* Royalty wins relief to appeal Takeover Panel ruling
* Royalty bid contingent on shareholders rejecting votes
* U.S. firm says shareholders set to approve share buyback
By Padraic Halpin
DUBLIN, June 13 (Reuters) - Royalty Pharma won an Irish court injunction against a regulator on Thursday, allowing the U.S. company to appeal a ruling on conditions that threaten to scupper its hostile bid for Elan Corp.
Royalty, hoping to convince Elan shareholders to accept its bid in the face of opposition from the Irish drug firm’s board, received a blow last week when the state body that monitors takeovers ruled that it could not revise the terms of its offer.
Seeking to stop Elan pushing through two sets of defensive acquisitions at a meeting of shareholders on Monday, Royalty last month made its bid subject to them rejecting any resolution presented at the meeting.
Elan said only two of the four resolutions it planned to put forth would relate to the acquisitions Royalty opposes, so the U.S. company sought to limit its conditions to just those two resolutions. However, this was change forbidden by the Irish Takeover Panel.
Justice Peter Kelly agreed to grant the injunction on Thursday and said the court would meet again next Wednesday to decide if Royalty will be allowed to mount a challenge to the takeover board’s decision.
The injunction was the third granted in the past 10 days in a takeover saga that has become increasingly bitter.

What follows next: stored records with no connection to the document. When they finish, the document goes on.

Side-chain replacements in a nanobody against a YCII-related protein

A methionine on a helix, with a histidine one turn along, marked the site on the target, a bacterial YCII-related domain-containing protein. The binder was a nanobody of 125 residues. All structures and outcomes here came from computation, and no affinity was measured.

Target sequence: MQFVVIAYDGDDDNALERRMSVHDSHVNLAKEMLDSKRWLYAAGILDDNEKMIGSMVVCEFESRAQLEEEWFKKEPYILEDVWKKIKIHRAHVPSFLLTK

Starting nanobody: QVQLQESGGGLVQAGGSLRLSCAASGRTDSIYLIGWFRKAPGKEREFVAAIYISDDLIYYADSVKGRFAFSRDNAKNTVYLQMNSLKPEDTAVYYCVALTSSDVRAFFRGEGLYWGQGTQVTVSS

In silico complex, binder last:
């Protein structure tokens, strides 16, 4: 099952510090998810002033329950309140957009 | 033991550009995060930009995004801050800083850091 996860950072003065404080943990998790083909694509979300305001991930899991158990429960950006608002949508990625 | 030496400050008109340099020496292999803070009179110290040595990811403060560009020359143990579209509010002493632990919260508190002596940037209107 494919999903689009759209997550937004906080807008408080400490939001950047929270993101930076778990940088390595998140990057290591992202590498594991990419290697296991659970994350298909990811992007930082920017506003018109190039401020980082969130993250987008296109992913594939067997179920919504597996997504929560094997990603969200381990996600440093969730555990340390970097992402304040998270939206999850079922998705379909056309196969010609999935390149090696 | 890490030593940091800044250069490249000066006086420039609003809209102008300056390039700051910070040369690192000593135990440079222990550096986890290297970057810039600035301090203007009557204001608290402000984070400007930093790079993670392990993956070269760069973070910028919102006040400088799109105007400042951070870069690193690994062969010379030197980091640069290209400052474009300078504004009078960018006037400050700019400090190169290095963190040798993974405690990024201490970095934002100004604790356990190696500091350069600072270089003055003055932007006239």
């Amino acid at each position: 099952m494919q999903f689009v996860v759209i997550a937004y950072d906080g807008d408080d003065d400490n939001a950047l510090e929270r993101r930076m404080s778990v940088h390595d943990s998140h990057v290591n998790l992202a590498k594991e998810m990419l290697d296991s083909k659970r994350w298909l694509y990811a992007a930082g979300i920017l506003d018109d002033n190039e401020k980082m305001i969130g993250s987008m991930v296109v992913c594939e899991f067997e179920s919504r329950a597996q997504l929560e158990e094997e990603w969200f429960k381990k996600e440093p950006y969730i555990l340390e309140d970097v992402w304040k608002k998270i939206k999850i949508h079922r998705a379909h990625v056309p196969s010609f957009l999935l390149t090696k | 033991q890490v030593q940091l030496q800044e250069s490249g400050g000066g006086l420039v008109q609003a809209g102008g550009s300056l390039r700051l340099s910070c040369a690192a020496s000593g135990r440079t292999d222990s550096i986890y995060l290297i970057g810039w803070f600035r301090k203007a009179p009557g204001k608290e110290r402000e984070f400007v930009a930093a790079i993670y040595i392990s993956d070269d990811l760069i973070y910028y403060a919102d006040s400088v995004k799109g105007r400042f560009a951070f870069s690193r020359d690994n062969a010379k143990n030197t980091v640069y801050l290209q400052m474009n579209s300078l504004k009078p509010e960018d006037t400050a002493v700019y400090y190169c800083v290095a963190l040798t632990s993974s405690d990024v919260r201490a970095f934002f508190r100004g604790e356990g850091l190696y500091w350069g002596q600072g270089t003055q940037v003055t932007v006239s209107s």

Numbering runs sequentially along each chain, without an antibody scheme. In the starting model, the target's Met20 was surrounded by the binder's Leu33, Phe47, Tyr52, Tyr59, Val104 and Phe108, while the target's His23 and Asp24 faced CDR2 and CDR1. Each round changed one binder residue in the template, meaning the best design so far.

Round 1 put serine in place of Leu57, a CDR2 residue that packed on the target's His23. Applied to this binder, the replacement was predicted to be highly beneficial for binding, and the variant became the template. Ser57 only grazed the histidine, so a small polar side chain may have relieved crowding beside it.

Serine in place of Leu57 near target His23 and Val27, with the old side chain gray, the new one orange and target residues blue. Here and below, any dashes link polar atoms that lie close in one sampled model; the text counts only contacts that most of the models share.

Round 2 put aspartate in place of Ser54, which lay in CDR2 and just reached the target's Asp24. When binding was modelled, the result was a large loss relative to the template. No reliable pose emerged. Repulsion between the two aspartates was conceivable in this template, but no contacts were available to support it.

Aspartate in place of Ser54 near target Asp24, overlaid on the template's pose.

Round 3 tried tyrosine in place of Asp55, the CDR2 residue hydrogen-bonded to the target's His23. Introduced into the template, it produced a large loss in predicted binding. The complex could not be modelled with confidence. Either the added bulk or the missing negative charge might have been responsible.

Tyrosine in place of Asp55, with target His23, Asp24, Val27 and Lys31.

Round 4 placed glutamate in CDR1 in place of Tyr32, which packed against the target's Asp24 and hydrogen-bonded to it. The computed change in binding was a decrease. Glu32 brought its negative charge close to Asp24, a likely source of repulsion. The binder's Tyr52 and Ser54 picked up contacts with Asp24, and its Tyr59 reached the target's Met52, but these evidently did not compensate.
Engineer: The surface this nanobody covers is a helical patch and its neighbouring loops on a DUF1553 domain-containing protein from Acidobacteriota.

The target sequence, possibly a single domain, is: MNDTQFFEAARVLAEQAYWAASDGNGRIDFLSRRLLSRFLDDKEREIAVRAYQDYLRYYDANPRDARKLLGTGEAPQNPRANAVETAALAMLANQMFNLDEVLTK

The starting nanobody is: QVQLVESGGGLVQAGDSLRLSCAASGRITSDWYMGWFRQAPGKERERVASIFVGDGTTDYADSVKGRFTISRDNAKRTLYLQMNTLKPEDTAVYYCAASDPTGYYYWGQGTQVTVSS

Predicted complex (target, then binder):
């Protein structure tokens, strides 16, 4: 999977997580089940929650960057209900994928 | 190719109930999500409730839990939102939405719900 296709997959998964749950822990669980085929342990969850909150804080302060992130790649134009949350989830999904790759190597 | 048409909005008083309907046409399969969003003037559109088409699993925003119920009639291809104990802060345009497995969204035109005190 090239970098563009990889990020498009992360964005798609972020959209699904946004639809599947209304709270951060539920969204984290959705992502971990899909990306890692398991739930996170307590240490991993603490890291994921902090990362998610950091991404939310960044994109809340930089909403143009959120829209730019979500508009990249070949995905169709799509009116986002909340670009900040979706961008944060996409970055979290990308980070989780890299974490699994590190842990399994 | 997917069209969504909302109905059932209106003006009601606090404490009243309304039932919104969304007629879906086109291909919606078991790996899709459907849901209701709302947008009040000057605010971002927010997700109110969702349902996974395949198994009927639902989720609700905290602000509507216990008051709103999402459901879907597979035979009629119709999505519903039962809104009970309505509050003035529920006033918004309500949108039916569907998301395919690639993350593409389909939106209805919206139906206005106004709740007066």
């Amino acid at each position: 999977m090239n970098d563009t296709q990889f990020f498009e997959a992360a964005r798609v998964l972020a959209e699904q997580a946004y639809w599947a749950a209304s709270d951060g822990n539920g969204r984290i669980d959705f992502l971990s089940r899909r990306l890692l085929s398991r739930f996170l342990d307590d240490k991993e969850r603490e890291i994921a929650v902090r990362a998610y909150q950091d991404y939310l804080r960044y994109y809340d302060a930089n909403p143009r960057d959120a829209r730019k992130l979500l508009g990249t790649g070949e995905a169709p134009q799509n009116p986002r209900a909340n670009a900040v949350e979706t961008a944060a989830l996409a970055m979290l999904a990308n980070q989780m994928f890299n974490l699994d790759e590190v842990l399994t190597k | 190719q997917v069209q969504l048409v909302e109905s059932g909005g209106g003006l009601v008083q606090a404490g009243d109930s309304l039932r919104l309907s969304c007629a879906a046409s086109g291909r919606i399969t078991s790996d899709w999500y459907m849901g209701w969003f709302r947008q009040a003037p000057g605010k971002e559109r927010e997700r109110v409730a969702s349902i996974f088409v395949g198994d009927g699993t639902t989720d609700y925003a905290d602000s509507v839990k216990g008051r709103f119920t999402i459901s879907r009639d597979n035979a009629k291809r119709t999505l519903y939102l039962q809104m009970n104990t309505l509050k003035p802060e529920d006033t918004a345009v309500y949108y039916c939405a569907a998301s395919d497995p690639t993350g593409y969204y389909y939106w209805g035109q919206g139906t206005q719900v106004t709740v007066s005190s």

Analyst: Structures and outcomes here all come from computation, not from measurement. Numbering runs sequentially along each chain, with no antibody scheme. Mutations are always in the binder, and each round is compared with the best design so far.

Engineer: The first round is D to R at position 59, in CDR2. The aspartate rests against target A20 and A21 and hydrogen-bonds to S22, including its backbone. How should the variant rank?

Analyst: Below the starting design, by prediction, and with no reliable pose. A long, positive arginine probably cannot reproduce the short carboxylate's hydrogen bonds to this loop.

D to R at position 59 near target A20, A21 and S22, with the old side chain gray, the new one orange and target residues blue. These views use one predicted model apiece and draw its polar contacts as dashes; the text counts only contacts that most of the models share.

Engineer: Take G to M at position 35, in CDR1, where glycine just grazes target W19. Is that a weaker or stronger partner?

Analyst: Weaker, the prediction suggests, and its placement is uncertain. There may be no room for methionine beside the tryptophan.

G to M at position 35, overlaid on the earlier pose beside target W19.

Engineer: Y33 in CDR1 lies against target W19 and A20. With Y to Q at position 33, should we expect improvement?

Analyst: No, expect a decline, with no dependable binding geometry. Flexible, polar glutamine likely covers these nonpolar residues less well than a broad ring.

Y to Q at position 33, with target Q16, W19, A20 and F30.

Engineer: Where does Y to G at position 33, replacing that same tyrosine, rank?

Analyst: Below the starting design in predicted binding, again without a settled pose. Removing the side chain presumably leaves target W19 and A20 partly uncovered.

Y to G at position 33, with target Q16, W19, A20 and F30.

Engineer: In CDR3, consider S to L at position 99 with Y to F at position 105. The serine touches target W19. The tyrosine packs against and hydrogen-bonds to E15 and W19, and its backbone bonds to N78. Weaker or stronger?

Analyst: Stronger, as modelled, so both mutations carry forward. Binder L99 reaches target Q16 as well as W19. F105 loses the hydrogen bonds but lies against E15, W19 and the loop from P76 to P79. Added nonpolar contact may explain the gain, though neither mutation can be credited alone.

Elan last week won and subsequently dropped injunctions in courts in Ireland and the United States.
The temporary court relief stops the takeover panel from immediately affirming its ruling that Royalty would have to drop its bid if any of the resolutions are passed on Monday.
If the court rejects Royalty’s appeal, it will be forced to honour the original conditions and drop the bid if shareholders back either of the other two uncontentious resolutions - a share buyback and a drug spin-off aimed at cutting operating costs.
Citing a review it had undertaken of voters, Royalty claimed on Thursday that after 70 percent of Elan’s U.S. shareholders had lodged their response to the resolutions ahead of Monday’s meeting, it believed the vote on the buyback would be approved.
The majority of Elan’s shares are held in the United States.
Royalty’s current bid offers $13 in cash per share, compared with a previous $12.50. The latest bid added a clause known as a contingent value right (CVR) that could add a further $2.50 per share if blockbuster drug Tysabri hits certain sales milestones.
A source with direct knowledge of the situation told Reuters on Monday that Elan’s management, which has said it believes the company is worth $15.50 to $20.80 a share, would “seriously consider” a cash offer at the bottom of that range.